- **Task directions**: Give back an exact copy of the lines in the records below, from the line that has "Numbering is sequential" through the line that has "## R53N and G98K", and nothing besides.
*** Opening of Provided data ***
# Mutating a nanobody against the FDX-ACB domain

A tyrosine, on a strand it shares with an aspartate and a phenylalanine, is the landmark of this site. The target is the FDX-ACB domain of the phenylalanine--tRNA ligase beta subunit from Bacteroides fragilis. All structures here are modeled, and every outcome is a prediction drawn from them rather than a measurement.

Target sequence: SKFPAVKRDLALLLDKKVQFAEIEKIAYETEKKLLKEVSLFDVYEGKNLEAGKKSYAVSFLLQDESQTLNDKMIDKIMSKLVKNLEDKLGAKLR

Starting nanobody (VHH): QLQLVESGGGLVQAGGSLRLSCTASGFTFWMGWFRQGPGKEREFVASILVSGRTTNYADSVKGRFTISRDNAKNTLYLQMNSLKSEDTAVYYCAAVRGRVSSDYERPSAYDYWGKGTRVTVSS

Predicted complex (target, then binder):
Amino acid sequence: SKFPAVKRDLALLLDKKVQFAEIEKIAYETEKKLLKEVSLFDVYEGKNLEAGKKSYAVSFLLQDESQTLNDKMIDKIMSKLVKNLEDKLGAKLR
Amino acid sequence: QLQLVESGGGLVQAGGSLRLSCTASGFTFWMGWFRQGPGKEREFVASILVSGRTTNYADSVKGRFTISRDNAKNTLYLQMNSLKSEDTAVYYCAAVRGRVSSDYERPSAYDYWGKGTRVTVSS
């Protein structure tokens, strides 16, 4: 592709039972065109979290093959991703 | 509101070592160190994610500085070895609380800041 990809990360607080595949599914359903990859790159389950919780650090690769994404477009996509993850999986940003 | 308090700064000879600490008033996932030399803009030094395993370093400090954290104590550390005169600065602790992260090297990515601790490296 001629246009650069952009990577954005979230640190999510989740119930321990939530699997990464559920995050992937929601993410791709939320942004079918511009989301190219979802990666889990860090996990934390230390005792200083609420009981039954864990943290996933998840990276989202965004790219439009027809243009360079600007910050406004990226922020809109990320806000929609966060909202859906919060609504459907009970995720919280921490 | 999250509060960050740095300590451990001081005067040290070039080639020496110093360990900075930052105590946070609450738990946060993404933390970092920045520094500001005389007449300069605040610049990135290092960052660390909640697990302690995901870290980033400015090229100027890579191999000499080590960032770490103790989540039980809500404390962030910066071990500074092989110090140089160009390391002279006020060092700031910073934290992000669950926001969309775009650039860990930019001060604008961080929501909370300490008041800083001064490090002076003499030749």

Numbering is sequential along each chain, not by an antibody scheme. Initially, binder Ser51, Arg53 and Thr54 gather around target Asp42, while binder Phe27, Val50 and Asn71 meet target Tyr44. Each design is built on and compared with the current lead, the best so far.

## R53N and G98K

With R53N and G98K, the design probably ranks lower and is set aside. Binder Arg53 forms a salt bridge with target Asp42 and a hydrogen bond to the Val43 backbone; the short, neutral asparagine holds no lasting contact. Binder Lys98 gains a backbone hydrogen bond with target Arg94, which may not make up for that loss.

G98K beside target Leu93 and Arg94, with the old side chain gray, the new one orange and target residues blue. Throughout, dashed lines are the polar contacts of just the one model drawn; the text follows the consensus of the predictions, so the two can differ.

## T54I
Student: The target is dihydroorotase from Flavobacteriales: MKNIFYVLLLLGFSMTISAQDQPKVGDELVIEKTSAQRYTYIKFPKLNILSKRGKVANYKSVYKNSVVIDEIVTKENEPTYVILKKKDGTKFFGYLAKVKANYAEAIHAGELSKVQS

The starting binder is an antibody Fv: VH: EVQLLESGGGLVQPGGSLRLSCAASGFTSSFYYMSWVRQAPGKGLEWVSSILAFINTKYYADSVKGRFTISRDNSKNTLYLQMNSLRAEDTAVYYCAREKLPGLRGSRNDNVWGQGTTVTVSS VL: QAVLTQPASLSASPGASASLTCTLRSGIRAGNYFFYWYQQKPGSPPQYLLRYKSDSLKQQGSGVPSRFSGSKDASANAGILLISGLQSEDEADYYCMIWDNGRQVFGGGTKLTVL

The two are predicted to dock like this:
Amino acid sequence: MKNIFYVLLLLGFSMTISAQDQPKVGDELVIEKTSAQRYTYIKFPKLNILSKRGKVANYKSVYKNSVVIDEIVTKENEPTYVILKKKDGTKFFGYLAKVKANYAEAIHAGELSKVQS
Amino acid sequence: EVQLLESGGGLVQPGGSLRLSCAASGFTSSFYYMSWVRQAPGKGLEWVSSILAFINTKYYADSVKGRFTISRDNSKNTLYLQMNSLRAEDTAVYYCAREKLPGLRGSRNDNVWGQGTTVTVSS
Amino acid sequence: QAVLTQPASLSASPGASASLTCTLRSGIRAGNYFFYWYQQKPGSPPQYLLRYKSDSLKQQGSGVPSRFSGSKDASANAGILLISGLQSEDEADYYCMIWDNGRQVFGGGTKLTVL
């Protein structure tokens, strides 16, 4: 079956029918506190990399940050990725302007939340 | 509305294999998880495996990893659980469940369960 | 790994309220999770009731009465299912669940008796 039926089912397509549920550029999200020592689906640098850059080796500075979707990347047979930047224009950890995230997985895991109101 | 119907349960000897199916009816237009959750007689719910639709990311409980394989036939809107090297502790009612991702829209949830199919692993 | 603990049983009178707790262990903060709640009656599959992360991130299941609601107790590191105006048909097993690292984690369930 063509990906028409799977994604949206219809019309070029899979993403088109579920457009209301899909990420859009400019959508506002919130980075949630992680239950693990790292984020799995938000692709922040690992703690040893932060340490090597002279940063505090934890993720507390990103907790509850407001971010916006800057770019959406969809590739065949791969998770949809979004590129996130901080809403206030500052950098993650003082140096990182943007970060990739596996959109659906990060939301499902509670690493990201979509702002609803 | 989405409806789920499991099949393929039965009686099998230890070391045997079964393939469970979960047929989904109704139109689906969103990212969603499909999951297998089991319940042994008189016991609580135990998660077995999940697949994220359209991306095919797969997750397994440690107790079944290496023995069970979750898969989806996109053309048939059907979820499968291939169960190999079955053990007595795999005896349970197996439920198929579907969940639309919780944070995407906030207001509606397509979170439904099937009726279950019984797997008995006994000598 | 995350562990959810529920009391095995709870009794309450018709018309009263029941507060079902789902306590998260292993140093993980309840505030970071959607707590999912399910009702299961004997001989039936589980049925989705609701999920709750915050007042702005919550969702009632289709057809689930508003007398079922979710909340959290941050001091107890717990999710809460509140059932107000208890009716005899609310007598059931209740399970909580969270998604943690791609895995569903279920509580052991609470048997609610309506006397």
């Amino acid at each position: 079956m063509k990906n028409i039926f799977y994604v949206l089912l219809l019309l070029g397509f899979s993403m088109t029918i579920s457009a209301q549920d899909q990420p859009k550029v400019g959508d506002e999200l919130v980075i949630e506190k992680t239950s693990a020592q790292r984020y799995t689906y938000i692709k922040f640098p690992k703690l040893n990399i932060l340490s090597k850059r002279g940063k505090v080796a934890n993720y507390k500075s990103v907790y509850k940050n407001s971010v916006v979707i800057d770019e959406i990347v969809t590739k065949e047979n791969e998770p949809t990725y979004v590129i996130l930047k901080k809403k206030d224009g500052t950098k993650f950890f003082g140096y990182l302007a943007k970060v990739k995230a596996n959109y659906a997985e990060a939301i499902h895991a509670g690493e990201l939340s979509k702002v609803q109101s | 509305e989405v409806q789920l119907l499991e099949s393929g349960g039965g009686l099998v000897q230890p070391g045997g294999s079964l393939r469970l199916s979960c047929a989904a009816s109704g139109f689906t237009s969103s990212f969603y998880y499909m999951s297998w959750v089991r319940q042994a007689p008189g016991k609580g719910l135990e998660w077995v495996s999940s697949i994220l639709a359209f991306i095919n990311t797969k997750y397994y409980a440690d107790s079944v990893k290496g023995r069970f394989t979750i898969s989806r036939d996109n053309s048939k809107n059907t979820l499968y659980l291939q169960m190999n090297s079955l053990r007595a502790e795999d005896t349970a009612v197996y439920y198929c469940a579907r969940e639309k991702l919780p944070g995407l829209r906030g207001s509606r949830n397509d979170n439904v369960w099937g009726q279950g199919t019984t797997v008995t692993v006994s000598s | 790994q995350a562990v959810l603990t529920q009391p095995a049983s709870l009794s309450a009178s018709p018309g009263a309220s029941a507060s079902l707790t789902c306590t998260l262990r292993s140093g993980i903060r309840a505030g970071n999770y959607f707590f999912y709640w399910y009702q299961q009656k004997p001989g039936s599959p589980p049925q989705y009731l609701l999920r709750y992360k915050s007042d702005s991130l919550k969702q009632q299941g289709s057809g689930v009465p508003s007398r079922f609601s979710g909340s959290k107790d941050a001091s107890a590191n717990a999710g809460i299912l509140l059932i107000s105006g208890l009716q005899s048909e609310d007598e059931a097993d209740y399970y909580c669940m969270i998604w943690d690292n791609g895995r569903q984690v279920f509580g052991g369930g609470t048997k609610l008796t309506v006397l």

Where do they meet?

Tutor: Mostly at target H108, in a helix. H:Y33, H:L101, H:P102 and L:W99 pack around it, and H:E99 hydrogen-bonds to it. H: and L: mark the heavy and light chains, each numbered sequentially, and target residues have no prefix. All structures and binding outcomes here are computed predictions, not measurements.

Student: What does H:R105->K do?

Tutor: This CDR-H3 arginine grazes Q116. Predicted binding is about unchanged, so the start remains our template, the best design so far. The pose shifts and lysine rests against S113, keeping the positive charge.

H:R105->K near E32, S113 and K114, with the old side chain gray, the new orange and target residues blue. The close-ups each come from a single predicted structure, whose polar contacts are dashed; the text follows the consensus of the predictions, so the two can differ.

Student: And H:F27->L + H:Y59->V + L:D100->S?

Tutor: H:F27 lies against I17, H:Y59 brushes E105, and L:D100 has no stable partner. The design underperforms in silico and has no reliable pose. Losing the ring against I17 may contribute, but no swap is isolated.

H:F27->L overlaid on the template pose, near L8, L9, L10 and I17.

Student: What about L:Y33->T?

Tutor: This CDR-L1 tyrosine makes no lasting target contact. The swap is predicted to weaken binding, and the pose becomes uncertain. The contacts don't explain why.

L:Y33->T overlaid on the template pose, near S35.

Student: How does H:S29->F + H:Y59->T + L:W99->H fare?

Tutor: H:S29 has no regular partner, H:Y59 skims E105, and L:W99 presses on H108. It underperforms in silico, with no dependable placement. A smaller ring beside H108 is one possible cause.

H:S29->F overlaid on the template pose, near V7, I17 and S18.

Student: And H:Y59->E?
*** Close of Provided data ***
- **Response to the exercise**:
Numbering is sequential along each chain, not by an antibody scheme. Initially, binder Ser51, Arg53 and Thr54 gather around target Asp42, while binder Phe27, Val50 and Asn71 meet target Tyr44. Each design is built on and compared with the current lead, the best so far.

## R53N and G98K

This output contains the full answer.